The U.S. government has not revealed how many people had their information collected under the programs and how much of that information has been actively reviewed by government officials, and not merely collected for databases.
That troubles Franken, who's proposing legislation that would shed light on the scope of NSA's surveillance.
Documents leaked by now infamous contract employee Edward Snowden over the summer revealed that the NSA has been collecting the phone records of millions of Americans using secret court orders and vast quantities of Web data through a program called PRISM.

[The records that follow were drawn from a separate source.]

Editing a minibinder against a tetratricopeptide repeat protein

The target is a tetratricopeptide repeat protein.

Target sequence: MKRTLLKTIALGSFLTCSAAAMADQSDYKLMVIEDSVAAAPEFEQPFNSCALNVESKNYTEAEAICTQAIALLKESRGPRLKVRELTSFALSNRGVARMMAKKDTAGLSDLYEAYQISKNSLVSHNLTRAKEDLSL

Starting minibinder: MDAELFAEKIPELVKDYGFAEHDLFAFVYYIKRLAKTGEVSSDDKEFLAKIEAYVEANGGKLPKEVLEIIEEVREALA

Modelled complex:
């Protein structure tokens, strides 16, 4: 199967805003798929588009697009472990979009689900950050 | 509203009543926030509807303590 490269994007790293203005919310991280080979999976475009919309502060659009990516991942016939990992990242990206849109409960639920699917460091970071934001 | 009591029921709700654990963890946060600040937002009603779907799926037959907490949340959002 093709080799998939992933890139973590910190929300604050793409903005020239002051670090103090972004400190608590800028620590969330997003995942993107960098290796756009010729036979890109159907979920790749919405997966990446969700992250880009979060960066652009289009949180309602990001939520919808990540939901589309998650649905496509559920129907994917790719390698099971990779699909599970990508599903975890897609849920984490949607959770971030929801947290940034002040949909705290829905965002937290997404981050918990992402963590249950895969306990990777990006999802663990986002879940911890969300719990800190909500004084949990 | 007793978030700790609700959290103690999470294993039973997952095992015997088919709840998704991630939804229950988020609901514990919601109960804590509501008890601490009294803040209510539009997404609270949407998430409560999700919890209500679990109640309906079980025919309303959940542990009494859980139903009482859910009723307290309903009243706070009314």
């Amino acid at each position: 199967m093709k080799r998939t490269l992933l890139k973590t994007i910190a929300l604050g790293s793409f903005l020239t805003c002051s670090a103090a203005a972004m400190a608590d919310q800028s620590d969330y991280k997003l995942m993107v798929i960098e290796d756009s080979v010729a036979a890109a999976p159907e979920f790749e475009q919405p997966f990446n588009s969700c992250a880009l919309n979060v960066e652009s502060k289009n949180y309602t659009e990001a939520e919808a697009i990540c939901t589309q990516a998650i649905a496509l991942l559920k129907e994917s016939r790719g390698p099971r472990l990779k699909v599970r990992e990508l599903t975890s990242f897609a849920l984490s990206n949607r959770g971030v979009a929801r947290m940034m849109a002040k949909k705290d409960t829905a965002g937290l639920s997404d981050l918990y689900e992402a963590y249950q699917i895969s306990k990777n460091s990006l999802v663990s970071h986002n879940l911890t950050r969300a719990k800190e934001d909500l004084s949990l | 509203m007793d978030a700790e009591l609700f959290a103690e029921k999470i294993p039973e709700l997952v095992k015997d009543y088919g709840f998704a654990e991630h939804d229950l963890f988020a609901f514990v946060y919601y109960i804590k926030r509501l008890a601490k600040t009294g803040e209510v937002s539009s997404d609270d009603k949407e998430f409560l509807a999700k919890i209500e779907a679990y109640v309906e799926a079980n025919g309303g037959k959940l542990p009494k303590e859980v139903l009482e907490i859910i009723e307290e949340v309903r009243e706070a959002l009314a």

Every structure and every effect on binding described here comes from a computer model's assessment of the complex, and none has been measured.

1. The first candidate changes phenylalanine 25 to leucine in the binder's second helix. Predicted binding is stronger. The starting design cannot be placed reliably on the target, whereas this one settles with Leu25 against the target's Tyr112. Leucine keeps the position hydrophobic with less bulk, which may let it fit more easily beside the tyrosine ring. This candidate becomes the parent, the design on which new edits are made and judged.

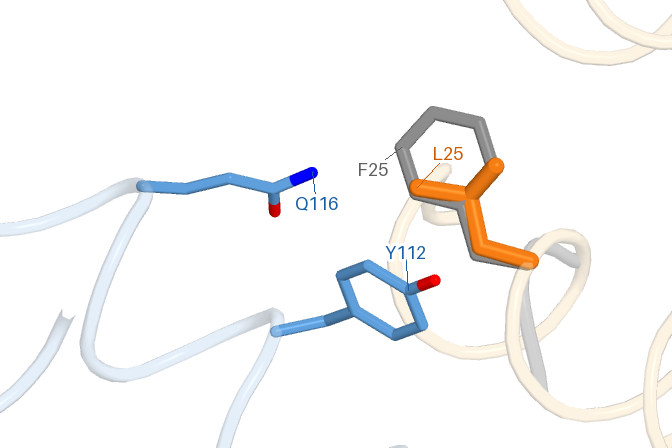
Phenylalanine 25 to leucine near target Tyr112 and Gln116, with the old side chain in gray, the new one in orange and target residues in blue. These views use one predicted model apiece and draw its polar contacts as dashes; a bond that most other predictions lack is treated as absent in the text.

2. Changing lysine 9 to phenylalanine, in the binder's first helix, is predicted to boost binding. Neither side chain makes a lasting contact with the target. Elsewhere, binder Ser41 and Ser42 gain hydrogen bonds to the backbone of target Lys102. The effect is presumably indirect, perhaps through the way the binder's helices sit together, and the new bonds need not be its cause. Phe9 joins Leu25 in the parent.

"Americans still have no way of knowing whether the government is striking the right balance between privacy and security — or whether their privacy is being violated," Franken said during a Senate hearing on government surveillance Wednesday. "There needs to be more transparency."
But a high-ranking government lawyer on Wednesday told Franken that his proposed bill could have the unintended effect of subjecting even more Americans to invasion of privacy.
In order to determine how many Americans have been swept up in the NSA's dragnet surveillance, analysts would have to dive even deeper into data, bringing up more information about individuals than typically is done now, said Robert Litt, general counsel for the Office of the Director of National Intelligence.
Wednesday's hearing, chaired by Franken, also brought privacy advocates and a representative from Google Inc. to Capitol Hill.